In Dr Weetman's presentation he did point out about Dr P deeming him (in my view) and making a joke about a doctor diagnosing "Without Blood Tests". He obviously thinks he has more know than someone who has hypothyroidism, keeps himself well and functions even well past retirement age. Did you read my post yesterday re Dr W's although I know you didn't want to have anything to do with Dr W but it definitely shows a bias towards the TSH alone and anything else is a somatization disorder (even if it is very painful and they don't know what it is). He does have a cheek. He got a big applause from the audience at the end and also held up a book of STTM.
Well, of course he got a big applause! He makes it all so easy for them. They can just dismiss their patients as crazy with his blessing, instead of working to find out whats really wrong and Learning how to treat it.
Oh, I know all about Dr. W!!! As i said somewhere here, I wrote to him after he published his opinions about somatization disorder and told him just what I thought about him and his crazy ideas. Didn't do any good, of course, but Mary Shomon asked us all to write to him with the idea that if he realised just how many patients are suffering due to his dissmissive ideas then he might just listen. But you can't tell people like that anything. They've got their heads stuffed so far up their own derriers that they wouldn't notice if the whole world collapsed.
And that's the awful thing. 'They' think we're so stupid that we can't possibly know our own bodies and what we feel. The phrase I hate the most (well, one of them) is : oh, you shouldn't be feeling like that. Well, I b****y well am! And I'm not senile and not having phantom pains, I. AM. ILL!!! But it's impossible to get through to most of them.
I think I heard somewhere that they learn in med school that all patients are stupid and liars. But I may have imagined the stupid bit. lol
Hi thank you for posting this question - I am on levothyroxine and I ran a half marathon a few weeks ago with great difficulty. During my training, I presented myself at the GP twice complaining of feelings of being hypo. He sent me away with a flea in my ear saying my T4 was 18 and if anything I needed to reduce my dose! I refused and agreed to take another blood test in 3 months time.

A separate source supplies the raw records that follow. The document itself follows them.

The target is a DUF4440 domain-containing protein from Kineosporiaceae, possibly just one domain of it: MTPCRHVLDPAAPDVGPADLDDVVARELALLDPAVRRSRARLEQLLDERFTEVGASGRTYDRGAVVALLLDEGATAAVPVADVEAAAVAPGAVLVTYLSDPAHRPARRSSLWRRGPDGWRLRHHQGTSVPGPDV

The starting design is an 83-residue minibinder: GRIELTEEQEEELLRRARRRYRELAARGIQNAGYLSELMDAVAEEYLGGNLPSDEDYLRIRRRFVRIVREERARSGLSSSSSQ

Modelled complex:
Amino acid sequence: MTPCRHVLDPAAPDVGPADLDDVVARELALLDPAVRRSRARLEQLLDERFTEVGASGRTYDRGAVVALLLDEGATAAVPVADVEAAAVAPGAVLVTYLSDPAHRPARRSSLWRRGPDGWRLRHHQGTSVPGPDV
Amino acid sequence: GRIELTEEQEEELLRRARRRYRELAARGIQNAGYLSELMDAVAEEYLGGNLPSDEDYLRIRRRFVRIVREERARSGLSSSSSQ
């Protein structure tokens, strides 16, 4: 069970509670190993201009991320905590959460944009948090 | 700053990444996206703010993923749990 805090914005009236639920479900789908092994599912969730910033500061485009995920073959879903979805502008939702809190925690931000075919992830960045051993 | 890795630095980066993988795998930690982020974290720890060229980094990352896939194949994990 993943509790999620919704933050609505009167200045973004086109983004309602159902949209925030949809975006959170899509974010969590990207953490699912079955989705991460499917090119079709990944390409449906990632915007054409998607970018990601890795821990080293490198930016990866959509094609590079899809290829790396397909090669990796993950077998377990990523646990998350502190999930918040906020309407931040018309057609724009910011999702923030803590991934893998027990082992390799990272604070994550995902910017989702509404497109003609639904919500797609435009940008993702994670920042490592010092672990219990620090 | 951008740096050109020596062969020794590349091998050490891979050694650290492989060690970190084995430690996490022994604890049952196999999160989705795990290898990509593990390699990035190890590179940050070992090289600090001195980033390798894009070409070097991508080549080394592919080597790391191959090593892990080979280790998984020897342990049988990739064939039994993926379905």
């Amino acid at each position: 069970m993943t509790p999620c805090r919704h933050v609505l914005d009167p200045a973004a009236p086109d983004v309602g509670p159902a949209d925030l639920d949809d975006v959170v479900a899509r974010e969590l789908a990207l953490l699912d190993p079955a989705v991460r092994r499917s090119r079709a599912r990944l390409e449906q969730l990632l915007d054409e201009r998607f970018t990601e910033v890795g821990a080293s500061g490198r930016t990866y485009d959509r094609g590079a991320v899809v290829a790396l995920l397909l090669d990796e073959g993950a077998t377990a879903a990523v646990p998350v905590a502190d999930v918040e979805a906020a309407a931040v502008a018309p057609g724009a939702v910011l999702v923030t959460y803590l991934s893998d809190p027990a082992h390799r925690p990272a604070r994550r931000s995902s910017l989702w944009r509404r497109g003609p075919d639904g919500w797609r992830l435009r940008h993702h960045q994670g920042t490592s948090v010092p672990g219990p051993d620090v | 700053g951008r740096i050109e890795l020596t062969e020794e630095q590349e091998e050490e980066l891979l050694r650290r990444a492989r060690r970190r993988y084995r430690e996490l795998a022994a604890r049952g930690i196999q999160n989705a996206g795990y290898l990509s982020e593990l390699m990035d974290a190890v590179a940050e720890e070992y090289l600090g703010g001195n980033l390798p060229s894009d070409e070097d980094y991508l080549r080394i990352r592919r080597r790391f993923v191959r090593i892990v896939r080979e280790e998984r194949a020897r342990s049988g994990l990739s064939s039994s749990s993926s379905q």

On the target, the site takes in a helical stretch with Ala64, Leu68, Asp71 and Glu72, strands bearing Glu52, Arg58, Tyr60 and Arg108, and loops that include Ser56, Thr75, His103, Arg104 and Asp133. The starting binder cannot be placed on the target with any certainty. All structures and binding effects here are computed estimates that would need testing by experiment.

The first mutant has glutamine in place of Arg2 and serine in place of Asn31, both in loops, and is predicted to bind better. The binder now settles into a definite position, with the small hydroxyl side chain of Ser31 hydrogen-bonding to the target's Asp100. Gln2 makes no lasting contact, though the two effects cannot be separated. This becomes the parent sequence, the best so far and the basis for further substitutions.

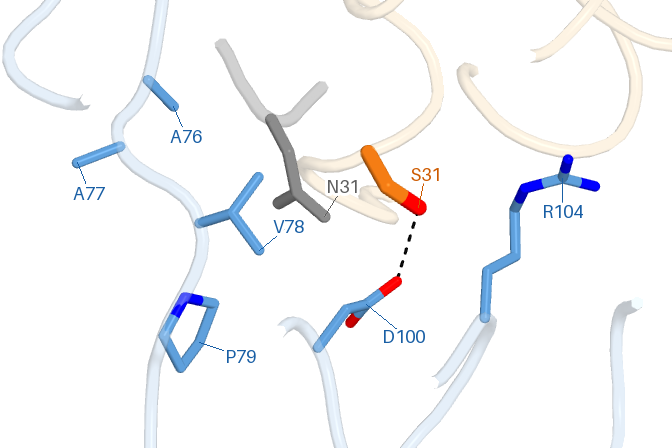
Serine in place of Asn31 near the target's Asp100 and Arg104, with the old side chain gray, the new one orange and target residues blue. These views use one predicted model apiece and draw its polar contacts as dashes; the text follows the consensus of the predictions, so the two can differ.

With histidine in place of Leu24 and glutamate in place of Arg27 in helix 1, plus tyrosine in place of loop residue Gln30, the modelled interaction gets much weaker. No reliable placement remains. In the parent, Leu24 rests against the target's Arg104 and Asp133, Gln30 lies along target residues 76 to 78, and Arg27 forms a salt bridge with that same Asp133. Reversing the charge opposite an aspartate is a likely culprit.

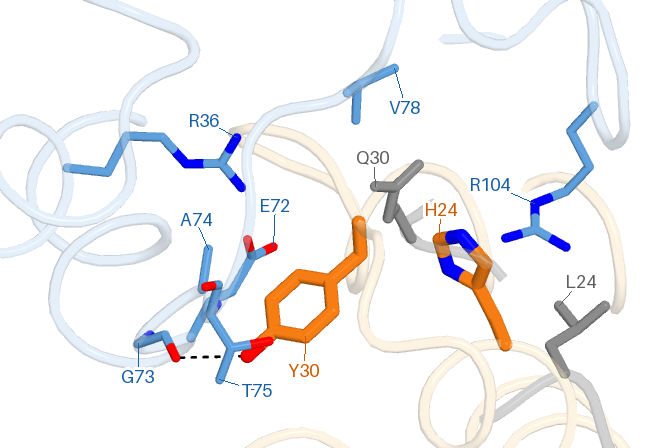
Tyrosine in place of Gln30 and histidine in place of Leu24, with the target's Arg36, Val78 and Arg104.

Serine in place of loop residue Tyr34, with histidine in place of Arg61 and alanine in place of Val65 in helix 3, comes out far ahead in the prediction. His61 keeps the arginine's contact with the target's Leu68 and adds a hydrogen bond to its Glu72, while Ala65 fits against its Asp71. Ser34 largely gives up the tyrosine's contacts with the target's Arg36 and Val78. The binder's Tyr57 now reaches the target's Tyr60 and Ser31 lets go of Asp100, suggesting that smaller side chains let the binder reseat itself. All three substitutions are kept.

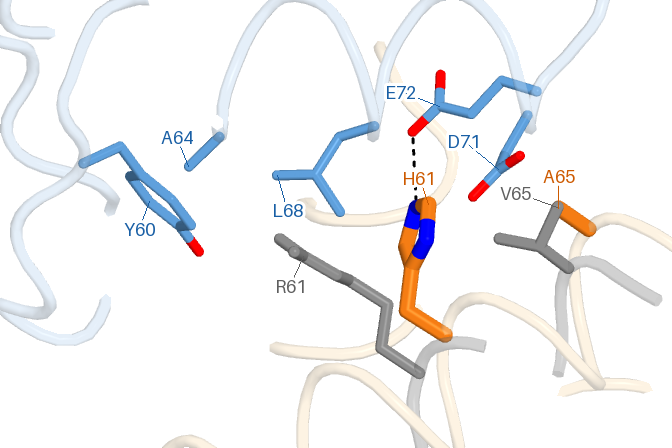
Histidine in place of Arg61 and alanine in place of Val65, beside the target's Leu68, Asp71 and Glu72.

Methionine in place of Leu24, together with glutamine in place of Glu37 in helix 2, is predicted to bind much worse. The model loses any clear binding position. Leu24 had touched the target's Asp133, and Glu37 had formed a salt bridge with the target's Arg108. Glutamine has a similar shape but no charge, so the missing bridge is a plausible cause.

I am still concerned that my GP will still want to decrease my levo despite me still wanting to run another half marathon later in the year. I would like to take the book and stick it under his nose! Good look with your exercise and new you
I believe it is your T3 that reduces and that' what we need to be at near optimum. He shouldn't reduce your dose. If he insists get new blood tests and get a copy with the ranges and post on a new question. If they reduce the dose only due to the TSH level it can mess up your metabolism.